--- Input for this task Enclosed Below ---

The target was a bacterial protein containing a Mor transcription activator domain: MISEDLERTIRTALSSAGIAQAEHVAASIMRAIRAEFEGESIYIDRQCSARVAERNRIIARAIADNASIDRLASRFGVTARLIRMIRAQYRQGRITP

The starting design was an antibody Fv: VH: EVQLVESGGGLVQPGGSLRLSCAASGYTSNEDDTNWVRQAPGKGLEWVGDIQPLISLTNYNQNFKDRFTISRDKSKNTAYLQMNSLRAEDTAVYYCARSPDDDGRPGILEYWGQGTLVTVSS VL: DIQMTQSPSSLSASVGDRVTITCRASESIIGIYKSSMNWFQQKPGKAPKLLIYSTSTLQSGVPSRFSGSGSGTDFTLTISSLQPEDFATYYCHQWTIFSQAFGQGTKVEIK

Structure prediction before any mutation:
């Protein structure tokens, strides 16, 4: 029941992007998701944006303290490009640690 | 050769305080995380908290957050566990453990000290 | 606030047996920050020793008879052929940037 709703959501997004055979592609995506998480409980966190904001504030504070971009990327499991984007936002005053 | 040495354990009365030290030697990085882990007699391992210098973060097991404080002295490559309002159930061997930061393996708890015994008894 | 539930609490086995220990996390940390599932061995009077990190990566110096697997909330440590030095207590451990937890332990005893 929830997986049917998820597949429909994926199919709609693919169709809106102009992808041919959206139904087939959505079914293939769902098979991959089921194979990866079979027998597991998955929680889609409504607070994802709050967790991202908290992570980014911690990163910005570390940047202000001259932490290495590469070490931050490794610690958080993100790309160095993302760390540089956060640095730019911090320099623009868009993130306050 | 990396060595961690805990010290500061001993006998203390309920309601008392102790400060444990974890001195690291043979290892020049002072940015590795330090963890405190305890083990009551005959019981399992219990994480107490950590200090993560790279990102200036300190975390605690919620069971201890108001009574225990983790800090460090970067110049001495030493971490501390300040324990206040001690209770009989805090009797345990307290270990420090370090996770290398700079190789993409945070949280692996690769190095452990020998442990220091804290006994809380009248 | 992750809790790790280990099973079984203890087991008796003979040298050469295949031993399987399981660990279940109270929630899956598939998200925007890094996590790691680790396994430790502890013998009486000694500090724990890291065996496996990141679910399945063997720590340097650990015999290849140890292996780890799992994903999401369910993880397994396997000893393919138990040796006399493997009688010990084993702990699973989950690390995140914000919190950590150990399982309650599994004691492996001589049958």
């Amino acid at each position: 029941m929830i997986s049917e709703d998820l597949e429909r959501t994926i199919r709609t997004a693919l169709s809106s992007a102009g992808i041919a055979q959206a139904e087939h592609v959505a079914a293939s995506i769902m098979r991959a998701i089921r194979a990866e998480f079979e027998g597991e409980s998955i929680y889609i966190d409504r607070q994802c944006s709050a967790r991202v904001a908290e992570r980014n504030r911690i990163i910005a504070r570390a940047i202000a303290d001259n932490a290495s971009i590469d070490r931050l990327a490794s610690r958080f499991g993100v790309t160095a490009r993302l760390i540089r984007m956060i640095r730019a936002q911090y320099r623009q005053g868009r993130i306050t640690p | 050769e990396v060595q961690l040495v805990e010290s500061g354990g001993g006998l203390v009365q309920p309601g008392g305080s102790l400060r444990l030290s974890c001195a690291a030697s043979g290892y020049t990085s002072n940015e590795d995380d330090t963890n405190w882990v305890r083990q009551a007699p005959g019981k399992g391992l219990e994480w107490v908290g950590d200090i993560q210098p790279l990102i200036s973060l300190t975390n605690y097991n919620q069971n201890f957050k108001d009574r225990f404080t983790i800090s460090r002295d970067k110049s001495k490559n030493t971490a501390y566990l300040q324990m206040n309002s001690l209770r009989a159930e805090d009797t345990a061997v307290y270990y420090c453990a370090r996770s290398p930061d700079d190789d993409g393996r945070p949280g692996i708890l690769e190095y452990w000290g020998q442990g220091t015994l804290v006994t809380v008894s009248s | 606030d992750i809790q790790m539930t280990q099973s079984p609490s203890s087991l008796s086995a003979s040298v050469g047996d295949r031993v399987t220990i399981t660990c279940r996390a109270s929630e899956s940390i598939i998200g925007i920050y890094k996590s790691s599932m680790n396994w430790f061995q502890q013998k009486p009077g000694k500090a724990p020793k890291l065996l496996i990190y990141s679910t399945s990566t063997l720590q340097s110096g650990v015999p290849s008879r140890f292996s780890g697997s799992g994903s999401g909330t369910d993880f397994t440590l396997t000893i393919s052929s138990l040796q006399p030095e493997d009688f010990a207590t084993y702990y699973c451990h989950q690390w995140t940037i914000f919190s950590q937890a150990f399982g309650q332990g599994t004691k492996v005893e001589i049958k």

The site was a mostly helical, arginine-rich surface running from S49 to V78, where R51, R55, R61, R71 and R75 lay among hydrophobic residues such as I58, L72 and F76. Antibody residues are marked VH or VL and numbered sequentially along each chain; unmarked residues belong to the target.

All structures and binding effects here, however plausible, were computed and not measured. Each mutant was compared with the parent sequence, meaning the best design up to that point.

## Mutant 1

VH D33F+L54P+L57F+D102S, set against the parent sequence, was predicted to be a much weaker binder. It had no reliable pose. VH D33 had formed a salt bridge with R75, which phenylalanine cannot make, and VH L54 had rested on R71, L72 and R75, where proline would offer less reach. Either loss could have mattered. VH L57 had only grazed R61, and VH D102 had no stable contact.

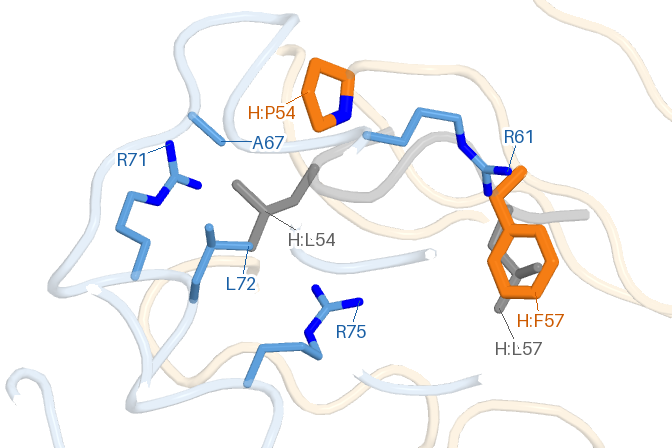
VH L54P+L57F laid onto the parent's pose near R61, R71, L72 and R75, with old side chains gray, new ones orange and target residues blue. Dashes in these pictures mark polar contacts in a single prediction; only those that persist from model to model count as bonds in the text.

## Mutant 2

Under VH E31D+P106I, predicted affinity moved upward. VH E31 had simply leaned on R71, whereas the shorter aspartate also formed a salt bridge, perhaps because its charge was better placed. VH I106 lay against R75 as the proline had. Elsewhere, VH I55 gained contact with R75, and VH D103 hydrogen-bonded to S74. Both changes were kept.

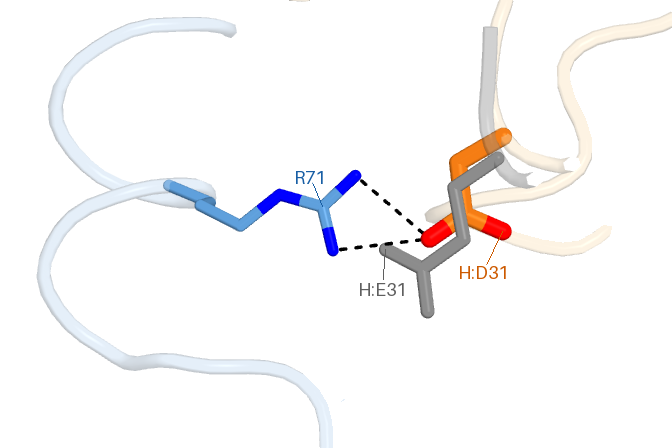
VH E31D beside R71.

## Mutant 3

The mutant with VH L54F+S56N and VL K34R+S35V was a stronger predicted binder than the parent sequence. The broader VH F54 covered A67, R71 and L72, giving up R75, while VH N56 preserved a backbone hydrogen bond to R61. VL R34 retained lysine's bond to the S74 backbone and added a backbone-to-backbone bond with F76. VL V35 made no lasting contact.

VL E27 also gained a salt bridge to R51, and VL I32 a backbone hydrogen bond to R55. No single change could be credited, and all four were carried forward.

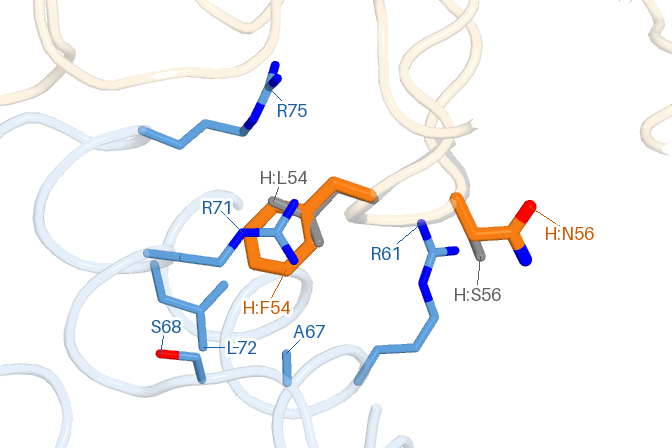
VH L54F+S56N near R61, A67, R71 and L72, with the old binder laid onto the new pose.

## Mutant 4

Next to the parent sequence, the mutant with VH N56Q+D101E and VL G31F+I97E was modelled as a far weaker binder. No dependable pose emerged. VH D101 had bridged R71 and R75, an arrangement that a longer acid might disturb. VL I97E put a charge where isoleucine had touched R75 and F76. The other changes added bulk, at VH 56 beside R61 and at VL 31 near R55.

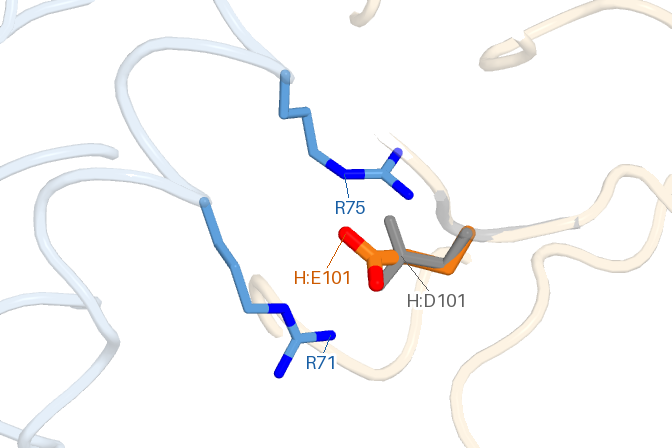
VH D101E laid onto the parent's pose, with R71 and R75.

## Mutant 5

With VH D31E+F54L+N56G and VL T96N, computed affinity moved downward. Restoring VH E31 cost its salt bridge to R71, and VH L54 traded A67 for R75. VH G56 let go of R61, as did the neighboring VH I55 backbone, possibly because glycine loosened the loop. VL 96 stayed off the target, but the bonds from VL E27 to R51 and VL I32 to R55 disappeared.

--- End of Enclosed Input for this task ---

• [Exercise objective] Each line above that contains the string "charge" should be identified and copied.

• [The answer]
Under VH E31D+P106I, predicted affinity moved upward. VH E31 had simply leaned on R71, whereas the shorter aspartate also formed a salt bridge, perhaps because its charge was better placed. VH I106 lay against R75 as the proline had. Elsewhere, VH I55 gained contact with R75, and VH D103 hydrogen-bonded to S74. Both changes were kept.
Next to the parent sequence, the mutant with VH N56Q+D101E and VL G31F+I97E was modelled as a far weaker binder. No dependable pose emerged. VH D101 had bridged R71 and R75, an arrangement that a longer acid might disturb. VL I97E put a charge where isoleucine had touched R75 and F76. The other changes added bulk, at VH 56 beside R61 and at VL 31 near R55.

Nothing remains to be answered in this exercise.